-- PROBLEM TO SOLVE --
Every line holding the word "among" should be copied from the material.

-- DATA EXTRACT --
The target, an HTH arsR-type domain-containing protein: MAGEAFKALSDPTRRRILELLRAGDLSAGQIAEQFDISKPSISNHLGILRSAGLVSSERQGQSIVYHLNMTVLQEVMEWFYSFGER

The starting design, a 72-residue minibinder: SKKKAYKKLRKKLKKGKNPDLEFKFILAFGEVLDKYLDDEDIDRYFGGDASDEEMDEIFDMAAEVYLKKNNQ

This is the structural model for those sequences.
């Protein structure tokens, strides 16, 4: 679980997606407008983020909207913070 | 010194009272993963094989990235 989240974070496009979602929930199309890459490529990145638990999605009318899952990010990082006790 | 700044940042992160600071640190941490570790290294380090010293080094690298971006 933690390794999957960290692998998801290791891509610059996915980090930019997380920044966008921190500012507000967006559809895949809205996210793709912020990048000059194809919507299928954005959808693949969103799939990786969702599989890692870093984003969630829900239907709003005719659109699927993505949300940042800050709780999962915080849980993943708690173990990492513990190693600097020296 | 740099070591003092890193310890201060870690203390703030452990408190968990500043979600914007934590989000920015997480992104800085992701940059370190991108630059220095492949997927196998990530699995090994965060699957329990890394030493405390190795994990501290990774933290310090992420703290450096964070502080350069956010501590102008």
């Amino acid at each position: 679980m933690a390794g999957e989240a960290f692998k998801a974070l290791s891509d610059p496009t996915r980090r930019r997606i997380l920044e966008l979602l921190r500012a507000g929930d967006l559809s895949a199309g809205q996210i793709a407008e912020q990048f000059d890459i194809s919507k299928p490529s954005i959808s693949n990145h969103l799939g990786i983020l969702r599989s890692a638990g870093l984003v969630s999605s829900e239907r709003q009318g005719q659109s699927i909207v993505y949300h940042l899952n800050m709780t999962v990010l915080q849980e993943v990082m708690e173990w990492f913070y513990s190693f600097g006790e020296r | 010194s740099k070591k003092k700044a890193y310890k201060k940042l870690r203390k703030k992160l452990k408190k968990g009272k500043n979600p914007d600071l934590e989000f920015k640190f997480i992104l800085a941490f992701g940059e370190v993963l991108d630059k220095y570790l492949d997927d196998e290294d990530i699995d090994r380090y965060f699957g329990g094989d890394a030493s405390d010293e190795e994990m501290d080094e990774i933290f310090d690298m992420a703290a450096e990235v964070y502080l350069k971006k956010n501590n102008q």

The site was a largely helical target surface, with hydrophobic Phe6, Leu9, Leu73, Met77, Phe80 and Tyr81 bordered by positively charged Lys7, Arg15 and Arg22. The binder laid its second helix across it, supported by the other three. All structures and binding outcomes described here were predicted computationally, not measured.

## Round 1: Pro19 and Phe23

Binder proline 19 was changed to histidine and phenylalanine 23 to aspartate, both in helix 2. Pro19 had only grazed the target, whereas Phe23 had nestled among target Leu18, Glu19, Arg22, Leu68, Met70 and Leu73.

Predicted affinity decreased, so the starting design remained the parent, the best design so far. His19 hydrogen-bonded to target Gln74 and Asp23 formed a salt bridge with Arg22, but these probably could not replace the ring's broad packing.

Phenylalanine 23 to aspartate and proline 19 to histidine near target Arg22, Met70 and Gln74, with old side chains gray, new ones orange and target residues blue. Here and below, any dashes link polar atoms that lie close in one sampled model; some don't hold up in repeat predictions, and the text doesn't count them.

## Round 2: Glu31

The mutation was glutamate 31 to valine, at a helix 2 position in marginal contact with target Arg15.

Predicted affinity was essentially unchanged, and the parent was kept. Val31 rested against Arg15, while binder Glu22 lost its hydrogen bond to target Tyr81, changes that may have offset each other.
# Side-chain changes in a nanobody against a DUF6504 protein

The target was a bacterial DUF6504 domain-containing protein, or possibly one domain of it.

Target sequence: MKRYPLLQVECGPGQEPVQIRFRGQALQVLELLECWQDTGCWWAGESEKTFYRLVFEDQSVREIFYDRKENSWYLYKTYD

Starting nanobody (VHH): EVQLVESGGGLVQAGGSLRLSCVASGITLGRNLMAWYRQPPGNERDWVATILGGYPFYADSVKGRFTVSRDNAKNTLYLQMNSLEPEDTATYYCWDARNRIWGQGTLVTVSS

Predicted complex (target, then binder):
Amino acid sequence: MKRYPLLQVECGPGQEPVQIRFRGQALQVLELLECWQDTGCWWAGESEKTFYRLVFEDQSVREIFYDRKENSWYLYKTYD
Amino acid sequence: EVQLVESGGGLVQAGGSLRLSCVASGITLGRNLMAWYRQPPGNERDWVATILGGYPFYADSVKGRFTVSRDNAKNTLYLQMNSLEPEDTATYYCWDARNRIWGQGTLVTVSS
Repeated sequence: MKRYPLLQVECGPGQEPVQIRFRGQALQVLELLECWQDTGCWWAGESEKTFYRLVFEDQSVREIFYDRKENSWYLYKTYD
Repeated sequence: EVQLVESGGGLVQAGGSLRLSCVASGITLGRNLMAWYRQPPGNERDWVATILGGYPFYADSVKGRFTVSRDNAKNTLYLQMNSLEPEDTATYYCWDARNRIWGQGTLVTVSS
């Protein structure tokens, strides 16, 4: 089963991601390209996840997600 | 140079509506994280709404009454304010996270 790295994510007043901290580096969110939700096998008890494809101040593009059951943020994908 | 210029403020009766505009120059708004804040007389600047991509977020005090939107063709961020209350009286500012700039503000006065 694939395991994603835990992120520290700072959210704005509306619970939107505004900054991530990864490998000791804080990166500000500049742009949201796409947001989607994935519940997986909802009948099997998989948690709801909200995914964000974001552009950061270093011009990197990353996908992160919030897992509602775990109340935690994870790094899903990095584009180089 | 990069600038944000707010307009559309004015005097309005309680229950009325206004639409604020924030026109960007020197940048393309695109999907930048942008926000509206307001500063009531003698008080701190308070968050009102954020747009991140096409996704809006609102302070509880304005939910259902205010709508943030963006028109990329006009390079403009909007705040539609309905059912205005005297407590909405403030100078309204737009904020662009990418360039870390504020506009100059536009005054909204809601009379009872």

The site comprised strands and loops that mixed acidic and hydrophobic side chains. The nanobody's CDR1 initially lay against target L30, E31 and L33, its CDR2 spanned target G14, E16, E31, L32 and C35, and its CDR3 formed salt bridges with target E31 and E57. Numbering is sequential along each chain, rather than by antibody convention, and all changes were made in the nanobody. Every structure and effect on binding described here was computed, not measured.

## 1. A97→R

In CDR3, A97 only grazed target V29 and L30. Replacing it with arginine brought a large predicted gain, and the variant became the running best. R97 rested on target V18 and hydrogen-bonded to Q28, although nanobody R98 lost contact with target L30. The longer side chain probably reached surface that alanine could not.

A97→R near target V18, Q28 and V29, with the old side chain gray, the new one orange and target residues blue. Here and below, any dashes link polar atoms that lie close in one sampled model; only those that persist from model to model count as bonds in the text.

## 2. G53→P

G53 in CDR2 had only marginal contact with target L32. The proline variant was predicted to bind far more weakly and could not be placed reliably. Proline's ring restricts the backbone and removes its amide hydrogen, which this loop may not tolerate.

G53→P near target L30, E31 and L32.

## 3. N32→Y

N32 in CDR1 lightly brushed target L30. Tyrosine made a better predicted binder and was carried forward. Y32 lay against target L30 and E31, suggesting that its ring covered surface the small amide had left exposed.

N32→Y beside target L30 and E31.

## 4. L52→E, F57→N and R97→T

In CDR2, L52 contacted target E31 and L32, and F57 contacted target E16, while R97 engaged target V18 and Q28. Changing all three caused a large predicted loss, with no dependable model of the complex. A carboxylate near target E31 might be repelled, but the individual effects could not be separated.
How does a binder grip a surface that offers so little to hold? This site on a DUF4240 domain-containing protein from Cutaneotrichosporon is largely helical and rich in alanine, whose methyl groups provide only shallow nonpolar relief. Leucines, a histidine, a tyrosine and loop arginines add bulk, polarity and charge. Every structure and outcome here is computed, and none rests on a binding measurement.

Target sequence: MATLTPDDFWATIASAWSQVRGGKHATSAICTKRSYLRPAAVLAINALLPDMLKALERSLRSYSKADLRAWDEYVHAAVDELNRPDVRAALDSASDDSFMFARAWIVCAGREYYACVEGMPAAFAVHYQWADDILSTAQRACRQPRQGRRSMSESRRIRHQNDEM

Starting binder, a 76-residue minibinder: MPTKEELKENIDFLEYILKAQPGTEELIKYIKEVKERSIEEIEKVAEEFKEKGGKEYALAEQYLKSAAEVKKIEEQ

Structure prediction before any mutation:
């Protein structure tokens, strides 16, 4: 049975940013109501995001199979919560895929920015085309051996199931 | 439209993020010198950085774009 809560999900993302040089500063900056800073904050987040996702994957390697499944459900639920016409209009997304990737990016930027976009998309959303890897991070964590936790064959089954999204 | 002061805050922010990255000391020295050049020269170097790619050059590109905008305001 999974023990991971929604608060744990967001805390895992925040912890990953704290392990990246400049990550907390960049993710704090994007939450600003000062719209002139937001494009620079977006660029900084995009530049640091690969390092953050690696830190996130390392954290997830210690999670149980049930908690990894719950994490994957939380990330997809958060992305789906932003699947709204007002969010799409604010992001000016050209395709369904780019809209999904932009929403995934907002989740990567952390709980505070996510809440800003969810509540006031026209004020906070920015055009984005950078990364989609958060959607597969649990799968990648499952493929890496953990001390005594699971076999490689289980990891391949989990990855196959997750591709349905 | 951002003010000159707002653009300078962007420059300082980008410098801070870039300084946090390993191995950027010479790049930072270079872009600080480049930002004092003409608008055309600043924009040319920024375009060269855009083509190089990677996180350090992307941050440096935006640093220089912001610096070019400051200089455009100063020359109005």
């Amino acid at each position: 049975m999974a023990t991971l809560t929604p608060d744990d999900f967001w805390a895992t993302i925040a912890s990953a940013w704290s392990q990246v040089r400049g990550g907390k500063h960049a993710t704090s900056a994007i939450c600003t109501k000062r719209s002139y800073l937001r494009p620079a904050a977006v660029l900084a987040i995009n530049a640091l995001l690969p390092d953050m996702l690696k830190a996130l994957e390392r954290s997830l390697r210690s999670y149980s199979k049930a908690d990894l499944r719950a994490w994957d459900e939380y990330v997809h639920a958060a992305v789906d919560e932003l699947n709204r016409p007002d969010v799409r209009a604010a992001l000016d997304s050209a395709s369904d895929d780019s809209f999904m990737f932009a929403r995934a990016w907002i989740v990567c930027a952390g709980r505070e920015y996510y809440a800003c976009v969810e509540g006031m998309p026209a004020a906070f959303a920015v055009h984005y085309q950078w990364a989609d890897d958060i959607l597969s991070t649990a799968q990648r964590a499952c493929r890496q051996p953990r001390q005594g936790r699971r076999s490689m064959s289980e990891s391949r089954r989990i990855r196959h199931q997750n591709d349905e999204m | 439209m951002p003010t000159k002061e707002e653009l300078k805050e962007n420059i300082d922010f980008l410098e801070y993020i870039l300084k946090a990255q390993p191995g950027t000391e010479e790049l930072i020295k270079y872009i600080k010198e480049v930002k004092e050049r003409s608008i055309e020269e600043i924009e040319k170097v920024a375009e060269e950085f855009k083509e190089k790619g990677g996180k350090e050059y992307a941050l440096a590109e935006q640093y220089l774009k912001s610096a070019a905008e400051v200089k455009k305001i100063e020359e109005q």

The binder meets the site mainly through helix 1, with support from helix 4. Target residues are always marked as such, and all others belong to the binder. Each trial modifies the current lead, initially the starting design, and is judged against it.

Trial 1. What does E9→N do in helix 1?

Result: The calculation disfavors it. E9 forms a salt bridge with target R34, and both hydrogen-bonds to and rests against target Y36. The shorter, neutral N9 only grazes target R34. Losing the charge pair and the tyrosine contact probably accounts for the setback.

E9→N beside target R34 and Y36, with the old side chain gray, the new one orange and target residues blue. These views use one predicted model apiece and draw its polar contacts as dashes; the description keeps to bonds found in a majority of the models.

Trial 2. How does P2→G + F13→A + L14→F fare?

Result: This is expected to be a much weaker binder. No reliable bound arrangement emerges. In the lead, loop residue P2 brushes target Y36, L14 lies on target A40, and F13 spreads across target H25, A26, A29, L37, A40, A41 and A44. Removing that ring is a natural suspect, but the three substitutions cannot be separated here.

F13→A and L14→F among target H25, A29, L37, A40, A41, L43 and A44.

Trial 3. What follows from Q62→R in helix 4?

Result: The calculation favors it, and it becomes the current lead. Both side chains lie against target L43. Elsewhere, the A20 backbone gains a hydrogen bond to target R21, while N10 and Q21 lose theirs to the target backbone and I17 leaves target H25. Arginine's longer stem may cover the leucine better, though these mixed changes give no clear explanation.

-- RESPONSE BOX --
Binder proline 19 was changed to histidine and phenylalanine 23 to aspartate, both in helix 2. Pro19 had only grazed the target, whereas Phe23 had nestled among target Leu18, Glu19, Arg22, Leu68, Met70 and Leu73.
F13→A and L14→F among target H25, A29, L37, A40, A41, L43 and A44.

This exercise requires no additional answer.